NBA = read.csv("http://people.hsc.edu/faculty-staff/blins/spring17/math222/data/NBASalaries2014.txt")
East = subset(NBA,conference == "eastern")
West = subset(NBA,conference == "western")
A 95% confidence intervals for a difference in means should have a 95% of actually containing the true value of \[\mu_{eastern}-\mu_{western}.\] Since we know that the true difference is \(-\$186.17\), we can test out the t-distribution method and see how well it actually performs.
How often are t-distribution confidence intervals correct? Let’s simulate many random samples from our two populations, and make confidence intervals for \(\mu_{eastern} - \mu_{western}\) using the 2-sample t-distribution confidence interval formula: \[\bar{x}_1-\bar{x}_2 \pm t^* \sqrt{\frac{s_1^2}{N_1}+\frac{s_2^2}{N_2}}.\] In the loop below, I simulate taking samples of size \(N=20\), and computing whether or not the true difference in population means is in the interval.
results = c()
N = 20
for (i in 1:10000) {
EastSample = sample(East$salary,N)
WestSample = sample(West$salary,N)
dF = N-1
tstar = qt(0.975,dF)
upper = mean(EastSample)-mean(WestSample) + tstar*sqrt(sd(EastSample)^2/N+sd(WestSample)^2/N)

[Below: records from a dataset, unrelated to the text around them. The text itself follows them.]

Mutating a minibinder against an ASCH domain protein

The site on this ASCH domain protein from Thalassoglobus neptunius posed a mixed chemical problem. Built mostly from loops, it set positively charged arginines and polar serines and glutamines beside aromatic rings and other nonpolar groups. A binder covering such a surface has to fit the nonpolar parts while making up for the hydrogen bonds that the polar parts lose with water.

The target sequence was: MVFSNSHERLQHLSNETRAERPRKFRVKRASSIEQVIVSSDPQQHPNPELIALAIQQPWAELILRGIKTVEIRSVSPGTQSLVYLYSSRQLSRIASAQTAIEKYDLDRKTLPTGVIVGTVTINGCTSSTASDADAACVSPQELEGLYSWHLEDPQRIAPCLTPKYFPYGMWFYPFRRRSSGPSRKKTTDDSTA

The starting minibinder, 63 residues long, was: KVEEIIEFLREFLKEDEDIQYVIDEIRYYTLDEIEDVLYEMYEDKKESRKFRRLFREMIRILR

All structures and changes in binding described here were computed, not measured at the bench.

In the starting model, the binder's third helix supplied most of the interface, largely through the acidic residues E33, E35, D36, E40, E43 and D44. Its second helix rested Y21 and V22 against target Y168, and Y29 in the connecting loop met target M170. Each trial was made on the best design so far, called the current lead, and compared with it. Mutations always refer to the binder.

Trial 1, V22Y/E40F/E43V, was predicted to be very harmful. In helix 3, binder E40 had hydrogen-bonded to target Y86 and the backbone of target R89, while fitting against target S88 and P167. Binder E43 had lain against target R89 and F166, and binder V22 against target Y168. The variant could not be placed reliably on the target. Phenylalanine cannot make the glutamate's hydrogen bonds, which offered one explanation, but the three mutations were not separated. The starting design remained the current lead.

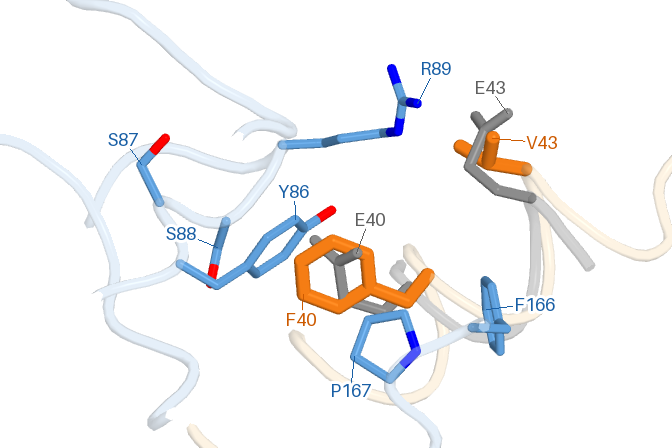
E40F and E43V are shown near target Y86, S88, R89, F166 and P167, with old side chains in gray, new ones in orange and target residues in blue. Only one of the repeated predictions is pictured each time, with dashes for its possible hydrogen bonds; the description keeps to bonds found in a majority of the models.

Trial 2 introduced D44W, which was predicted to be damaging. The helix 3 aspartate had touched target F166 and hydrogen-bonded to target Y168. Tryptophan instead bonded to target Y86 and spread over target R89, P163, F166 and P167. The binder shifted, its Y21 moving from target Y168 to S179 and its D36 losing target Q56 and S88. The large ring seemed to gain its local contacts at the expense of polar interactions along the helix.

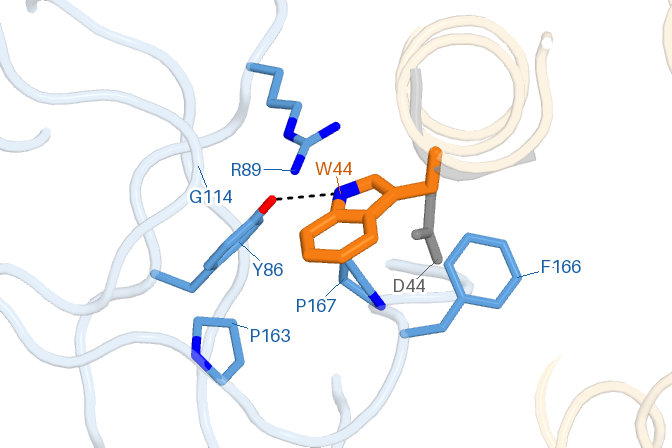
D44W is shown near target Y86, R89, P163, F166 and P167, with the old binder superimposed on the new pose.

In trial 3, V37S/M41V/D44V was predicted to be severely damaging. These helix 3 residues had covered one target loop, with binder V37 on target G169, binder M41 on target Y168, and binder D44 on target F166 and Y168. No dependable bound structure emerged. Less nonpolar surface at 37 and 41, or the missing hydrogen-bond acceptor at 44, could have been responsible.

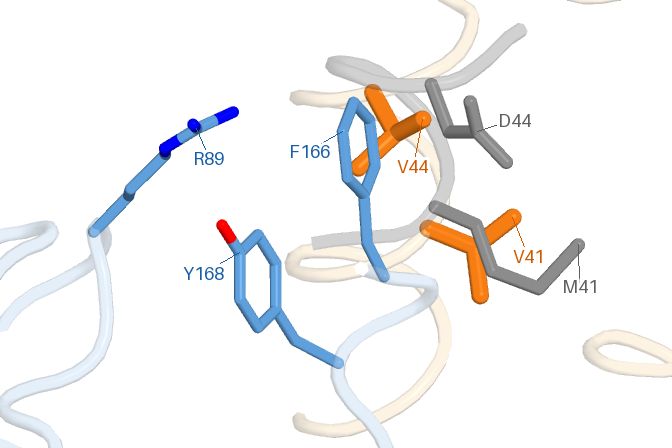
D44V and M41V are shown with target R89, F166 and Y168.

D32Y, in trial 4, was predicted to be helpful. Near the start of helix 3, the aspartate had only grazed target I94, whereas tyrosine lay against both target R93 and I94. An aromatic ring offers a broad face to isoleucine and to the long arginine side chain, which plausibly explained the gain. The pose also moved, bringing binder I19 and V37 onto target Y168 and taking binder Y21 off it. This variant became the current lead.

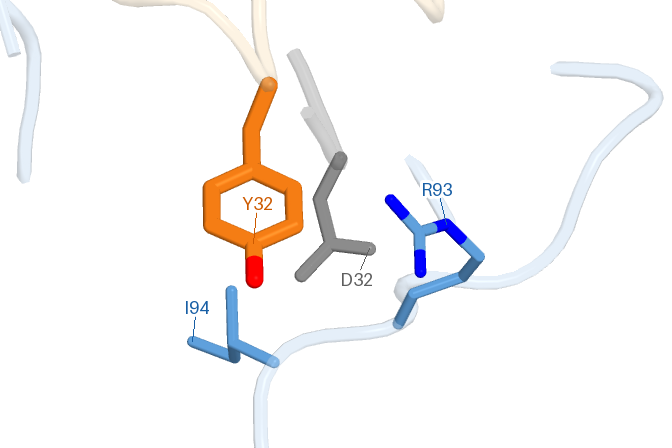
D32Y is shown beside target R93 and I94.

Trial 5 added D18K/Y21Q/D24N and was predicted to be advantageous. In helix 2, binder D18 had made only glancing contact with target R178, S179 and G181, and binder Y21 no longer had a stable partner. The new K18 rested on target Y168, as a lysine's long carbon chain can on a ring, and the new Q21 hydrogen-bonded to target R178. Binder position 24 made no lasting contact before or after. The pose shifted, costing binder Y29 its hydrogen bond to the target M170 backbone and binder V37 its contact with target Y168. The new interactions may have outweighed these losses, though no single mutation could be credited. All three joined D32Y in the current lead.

lower = mean(EastSample)-mean(WestSample) - tstar*sqrt(sd(EastSample)^2/N+sd(WestSample)^2/N)
trueGap = mean(East$salary)-mean(West$salary)
containsTrueGap = lower <= trueGap & upper >= trueGap
results = c(results,containsTrueGap)
}
And here are the results:
sum(results)/length(results)
## [1] 0.9653
Copy the code above into your own R markdown file, and answer the following questions:
What happens if the sample size \(N\) is larger (say around 100)? Are the confidence intervals 95% accurate?
What happens if the sample size \(N\) is smaller (like around 5)?
What happens if one sample is large and the other is small? You will have to adjust the code to have two different N variables to answer this one.